- Developer: Strategic Studies Group
- Publisher: Strategic Simulations
- Producer: Gregor Whiley
- Designer: Steve Fawkner
- Programmers: Steve Fawkner Mick Robertson Dean Farmer
- Artists: Alister Lockhart Steve Fawkner Janeen Fawkner
- Composer: Steve Fawkner
- Series: Warlords
- Platform: Microsoft Windows
- Release: NA: June 26, 2000; EU: September 1, 2000;
- Genre: Real-time strategy
- Modes: Single-player, multiplayer

= Warlords Battlecry =

2000 video game

Warlords Battlecry, sometimes mislabeled as Warlords 3: Battlecry, is a real-time strategy video game released in 2000 for Microsoft Windows. It was the first of new series of RTS games set in Steve Fawkner's Warlords franchise.

==Gameplay==
The game introduced a hero-building system, combining real time strategy elements with roleplaying elements (hero development, stats and skills). This makes the series the first to be called "roleplaying strategy", a term coined by its creator, Steve Fawkner. There are nine races organized in sets of three:
- The Civilized races: Human, Dwarf and Undead
- The Primitive races: Barbarians, Orcs and Minotaurs
- The Elvish/Magical races: High Elf, Wood Elf and Dark Elf

There are four professions, Warrior, Wizard, Rogue, and Priest. Each profession has at least three specialties, which give access to different skills and spheres of magic.

The game also featured a campaign, which follows a Human Hero from Guardia as he seeks to recover the two tears of dawn. At a pivotal moment, the campaign will branch out into two paths. In the path of light in which the Hero continues to follow orders from his general while resolving to recover Navarre. In the path of darkness, the Hero turns on Guardia and seeks to take Lucifus before Navarre and ultimately, take revenge.

==Reception==

The game received "favorable" reviews according to the review aggregation website Metacritic. Jim Preston of NextGen said of the game, "Players who look underneath the ordinary surface will find a highly entertaining mix of strategy and role-playing."

The game was commercially unsuccessful in the U.S., and journalists Mark Asher and Tom Chick noted that it "didn't even hit PC Data's charts". Writing for CNET Gamecenter, Asher reported in September 2000 that the game's sales in the U.S. had reached 8,608 units, which drew revenues of $332,662.
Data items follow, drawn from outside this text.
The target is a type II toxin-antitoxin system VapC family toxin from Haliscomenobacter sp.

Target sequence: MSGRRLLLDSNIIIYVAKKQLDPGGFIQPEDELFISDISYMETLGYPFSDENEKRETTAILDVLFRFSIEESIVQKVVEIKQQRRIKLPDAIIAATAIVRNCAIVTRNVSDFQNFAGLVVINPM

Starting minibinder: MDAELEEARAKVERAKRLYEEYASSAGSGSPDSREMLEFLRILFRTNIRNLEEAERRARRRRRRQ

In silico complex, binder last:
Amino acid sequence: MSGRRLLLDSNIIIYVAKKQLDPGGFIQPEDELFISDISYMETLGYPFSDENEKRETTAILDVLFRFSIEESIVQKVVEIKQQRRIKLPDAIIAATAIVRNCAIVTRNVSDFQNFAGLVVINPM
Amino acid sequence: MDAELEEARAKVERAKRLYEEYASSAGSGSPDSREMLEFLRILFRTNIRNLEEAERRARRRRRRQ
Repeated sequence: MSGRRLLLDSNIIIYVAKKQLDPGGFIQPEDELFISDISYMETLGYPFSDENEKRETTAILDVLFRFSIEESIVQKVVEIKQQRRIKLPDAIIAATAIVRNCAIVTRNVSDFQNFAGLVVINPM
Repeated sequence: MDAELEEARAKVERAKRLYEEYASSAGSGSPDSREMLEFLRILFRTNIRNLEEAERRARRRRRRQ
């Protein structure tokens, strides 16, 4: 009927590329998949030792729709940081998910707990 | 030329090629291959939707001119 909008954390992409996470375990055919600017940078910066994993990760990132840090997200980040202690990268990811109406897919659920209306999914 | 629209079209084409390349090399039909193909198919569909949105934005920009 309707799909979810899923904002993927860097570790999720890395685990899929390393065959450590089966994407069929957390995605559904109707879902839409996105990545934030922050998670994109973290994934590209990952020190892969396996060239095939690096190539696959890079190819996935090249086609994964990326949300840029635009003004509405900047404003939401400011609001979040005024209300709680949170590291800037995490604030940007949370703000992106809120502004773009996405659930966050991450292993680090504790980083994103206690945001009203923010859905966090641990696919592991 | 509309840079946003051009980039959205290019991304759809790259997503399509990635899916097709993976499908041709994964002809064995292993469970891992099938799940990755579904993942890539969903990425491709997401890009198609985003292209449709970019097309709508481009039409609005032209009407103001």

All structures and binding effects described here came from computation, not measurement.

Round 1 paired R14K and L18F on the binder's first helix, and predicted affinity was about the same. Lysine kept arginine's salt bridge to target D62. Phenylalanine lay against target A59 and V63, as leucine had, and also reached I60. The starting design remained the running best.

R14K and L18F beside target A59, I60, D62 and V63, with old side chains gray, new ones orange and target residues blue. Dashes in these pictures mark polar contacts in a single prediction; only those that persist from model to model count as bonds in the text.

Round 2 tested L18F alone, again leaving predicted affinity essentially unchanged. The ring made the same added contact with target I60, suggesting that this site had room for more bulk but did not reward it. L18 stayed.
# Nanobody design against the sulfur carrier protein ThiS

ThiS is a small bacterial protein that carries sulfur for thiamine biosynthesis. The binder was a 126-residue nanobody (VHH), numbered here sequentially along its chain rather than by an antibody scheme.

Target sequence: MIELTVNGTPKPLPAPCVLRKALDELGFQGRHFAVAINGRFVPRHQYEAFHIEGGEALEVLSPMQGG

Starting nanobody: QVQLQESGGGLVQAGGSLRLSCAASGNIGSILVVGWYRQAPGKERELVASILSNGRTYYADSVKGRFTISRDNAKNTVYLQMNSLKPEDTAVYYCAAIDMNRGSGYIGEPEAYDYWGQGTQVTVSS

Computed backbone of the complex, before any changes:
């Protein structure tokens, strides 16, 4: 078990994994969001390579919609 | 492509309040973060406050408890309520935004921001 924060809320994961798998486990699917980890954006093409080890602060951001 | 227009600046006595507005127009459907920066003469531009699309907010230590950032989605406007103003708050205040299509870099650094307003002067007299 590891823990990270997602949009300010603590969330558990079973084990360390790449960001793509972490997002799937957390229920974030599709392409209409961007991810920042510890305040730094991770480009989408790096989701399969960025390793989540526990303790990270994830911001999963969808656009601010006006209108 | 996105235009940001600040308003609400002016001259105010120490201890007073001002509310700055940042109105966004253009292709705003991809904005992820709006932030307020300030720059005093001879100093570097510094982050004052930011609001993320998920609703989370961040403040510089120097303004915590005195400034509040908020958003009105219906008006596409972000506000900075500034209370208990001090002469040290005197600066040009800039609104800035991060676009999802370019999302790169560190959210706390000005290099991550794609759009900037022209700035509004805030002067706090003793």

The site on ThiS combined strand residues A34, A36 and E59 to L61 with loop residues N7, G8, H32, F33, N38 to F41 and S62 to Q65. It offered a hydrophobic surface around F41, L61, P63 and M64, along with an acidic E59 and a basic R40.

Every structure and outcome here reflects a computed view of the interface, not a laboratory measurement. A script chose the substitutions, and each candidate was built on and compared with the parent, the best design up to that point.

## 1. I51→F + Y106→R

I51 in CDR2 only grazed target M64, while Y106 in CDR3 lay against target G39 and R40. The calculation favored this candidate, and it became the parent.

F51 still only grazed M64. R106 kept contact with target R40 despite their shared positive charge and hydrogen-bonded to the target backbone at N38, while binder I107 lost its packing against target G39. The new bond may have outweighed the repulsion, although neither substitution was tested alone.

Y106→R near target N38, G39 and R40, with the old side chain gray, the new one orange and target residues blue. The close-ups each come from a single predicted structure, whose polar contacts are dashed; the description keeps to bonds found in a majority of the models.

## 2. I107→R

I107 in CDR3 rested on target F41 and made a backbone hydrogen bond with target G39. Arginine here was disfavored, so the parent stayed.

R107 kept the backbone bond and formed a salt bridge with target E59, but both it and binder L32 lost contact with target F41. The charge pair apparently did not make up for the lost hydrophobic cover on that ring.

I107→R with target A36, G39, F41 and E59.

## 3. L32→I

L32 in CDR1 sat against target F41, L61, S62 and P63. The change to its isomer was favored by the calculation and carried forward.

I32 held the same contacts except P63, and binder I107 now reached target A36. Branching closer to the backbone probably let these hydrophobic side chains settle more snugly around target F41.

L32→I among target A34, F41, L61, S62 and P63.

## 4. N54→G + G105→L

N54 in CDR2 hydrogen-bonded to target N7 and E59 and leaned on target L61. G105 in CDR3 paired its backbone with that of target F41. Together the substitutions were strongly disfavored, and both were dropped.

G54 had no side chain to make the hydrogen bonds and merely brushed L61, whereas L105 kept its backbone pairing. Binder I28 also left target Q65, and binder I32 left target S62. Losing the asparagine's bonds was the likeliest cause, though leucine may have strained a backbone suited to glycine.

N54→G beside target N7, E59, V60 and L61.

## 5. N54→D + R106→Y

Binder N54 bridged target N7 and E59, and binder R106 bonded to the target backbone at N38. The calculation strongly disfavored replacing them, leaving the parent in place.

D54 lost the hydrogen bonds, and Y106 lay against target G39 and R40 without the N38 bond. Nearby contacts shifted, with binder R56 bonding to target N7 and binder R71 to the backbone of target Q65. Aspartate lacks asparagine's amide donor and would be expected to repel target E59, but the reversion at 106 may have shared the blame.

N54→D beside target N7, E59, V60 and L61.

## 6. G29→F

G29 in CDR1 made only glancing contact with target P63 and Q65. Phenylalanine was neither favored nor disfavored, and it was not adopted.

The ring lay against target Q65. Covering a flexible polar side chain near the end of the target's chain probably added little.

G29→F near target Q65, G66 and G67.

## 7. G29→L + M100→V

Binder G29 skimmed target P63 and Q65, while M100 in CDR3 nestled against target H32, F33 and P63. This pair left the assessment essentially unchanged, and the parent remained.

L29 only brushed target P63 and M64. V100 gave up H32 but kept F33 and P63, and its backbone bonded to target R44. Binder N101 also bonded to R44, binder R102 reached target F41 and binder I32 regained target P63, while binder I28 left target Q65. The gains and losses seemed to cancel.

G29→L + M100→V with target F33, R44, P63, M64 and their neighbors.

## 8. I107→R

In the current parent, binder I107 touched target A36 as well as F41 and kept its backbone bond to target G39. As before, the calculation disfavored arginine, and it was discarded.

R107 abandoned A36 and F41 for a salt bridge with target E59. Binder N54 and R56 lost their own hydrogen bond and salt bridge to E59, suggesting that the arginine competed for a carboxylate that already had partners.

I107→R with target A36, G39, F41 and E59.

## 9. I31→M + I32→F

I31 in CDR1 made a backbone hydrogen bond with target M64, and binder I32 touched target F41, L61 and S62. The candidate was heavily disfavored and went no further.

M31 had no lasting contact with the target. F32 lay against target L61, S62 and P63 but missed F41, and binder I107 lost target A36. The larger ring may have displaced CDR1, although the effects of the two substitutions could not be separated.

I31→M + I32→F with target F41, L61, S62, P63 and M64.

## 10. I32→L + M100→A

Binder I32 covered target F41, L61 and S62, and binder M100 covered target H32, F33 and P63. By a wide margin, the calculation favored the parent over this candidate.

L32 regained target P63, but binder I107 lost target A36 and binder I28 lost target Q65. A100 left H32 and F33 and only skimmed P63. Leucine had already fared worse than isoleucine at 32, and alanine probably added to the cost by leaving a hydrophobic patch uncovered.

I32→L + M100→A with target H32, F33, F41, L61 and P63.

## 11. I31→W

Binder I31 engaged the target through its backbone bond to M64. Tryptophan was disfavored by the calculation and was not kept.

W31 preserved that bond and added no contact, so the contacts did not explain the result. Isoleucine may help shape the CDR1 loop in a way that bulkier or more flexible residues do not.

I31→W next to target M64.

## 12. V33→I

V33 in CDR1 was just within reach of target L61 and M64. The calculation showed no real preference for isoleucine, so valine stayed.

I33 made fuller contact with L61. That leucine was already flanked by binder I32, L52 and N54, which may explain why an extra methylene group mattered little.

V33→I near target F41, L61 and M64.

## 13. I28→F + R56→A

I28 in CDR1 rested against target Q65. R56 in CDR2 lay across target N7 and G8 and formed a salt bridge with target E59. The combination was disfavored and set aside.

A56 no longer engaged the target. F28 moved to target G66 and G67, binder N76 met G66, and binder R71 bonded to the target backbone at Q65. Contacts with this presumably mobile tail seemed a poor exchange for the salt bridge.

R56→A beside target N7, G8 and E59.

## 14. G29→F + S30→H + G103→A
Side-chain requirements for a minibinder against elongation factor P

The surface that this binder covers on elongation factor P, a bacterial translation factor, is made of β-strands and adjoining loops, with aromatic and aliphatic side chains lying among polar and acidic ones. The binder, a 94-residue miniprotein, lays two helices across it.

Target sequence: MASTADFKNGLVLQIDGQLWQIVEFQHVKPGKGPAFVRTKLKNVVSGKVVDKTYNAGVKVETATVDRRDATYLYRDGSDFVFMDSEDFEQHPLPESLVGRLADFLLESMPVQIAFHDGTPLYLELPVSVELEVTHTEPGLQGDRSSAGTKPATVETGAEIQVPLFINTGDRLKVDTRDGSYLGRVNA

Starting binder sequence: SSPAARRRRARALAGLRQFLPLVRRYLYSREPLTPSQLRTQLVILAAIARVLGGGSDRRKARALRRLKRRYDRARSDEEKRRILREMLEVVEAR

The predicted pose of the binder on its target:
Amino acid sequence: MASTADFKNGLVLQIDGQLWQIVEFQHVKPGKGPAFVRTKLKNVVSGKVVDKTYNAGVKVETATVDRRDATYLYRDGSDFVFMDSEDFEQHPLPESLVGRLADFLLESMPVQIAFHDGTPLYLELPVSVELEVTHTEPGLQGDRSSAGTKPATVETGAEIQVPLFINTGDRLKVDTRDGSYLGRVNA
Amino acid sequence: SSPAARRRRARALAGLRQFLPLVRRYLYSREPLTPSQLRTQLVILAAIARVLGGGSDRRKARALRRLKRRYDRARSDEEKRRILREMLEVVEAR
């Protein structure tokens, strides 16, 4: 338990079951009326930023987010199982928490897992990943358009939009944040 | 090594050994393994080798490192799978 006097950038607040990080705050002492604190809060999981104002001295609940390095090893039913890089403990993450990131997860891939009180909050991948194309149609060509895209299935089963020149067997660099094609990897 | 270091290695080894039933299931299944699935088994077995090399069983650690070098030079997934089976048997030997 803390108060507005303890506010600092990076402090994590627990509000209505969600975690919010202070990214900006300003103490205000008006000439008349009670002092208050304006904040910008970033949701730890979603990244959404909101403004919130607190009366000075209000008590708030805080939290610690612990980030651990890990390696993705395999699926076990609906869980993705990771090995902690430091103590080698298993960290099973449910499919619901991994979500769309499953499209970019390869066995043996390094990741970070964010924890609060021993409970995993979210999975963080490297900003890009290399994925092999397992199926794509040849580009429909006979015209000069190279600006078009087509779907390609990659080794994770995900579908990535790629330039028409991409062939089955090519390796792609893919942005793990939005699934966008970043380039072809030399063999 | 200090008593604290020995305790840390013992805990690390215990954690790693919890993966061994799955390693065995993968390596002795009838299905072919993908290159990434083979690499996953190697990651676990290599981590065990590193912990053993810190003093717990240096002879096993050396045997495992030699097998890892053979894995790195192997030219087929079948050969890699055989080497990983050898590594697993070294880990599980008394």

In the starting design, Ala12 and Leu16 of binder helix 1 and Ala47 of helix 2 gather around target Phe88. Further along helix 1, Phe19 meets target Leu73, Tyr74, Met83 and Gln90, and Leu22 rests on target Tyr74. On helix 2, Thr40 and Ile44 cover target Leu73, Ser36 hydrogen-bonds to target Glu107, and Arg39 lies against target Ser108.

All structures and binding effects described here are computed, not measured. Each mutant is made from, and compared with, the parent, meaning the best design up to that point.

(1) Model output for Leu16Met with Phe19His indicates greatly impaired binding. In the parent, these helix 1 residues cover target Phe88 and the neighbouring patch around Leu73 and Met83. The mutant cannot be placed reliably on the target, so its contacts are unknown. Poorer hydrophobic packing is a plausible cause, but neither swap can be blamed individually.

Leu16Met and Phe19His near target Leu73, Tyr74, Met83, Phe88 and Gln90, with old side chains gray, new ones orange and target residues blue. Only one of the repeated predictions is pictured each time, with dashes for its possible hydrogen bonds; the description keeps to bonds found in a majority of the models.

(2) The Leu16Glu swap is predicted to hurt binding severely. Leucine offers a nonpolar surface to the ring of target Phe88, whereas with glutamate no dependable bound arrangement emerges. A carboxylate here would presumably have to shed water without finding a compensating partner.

The staff of Computer Games Magazine nominated the game for their 2000 "Real-time Strategy Game of the Year" award, whose winner remains unknown. It was nominated for the "Best Game No One Played" award at GameSpots Best and Worst of 2000 Awards, which went to Allegiance.

Aggregate score
| Aggregator | Score |
|---|---|
| Metacritic | 82/100 |

Review scores
| Publication | Score |
|---|---|
| CNET Gamecenter | 8/10 |
| Computer Games Strategy Plus | 4.5/5 |
| Computer Gaming World | 4/5 |
| Eurogamer | 7/10 |
| Game Informer | 8.75/10 |
| GamePro | 4/5 |
| GameRevolution | B |
| GameSpot | 8.4/10 |
| GameSpy | 79% |
| GameZone | 7.5/10 |
| IGN | 8.4/10 |
| Next Generation | 4/5 |
| PC Gamer (US) | 88% |

==Sequels==
Two sequels were released: Warlords Battlecry II in 2002 and Warlords Battlecry III in 2004.

Although released in different times, the three games essentially share the same 2D graphics engine, a gameplay closely resembling that of Warcraft II: Tides of Darkness or StarCraft and have a high number of playable races/sides (ranging from the 9 of WBC 1, to the 12 of WBC II and the 16 of WBC III).

The games feature a hero building system which preceded Warcraft IIIs own one and combine real time strategy elements with roleplaying elements (hero development, stats and skills), thus making its creator labelling the series as "roleplaying strategy" games.

Although the games share the same basic gameplay and graphics engine, and the series is generally well received among Warlords fans and hunters, the community around them has always been small (but loyal), and no serious modding efforts have been done until the third installment was released, although all three installments ended up supported by community (Fan patches) rather than developer patches and mods.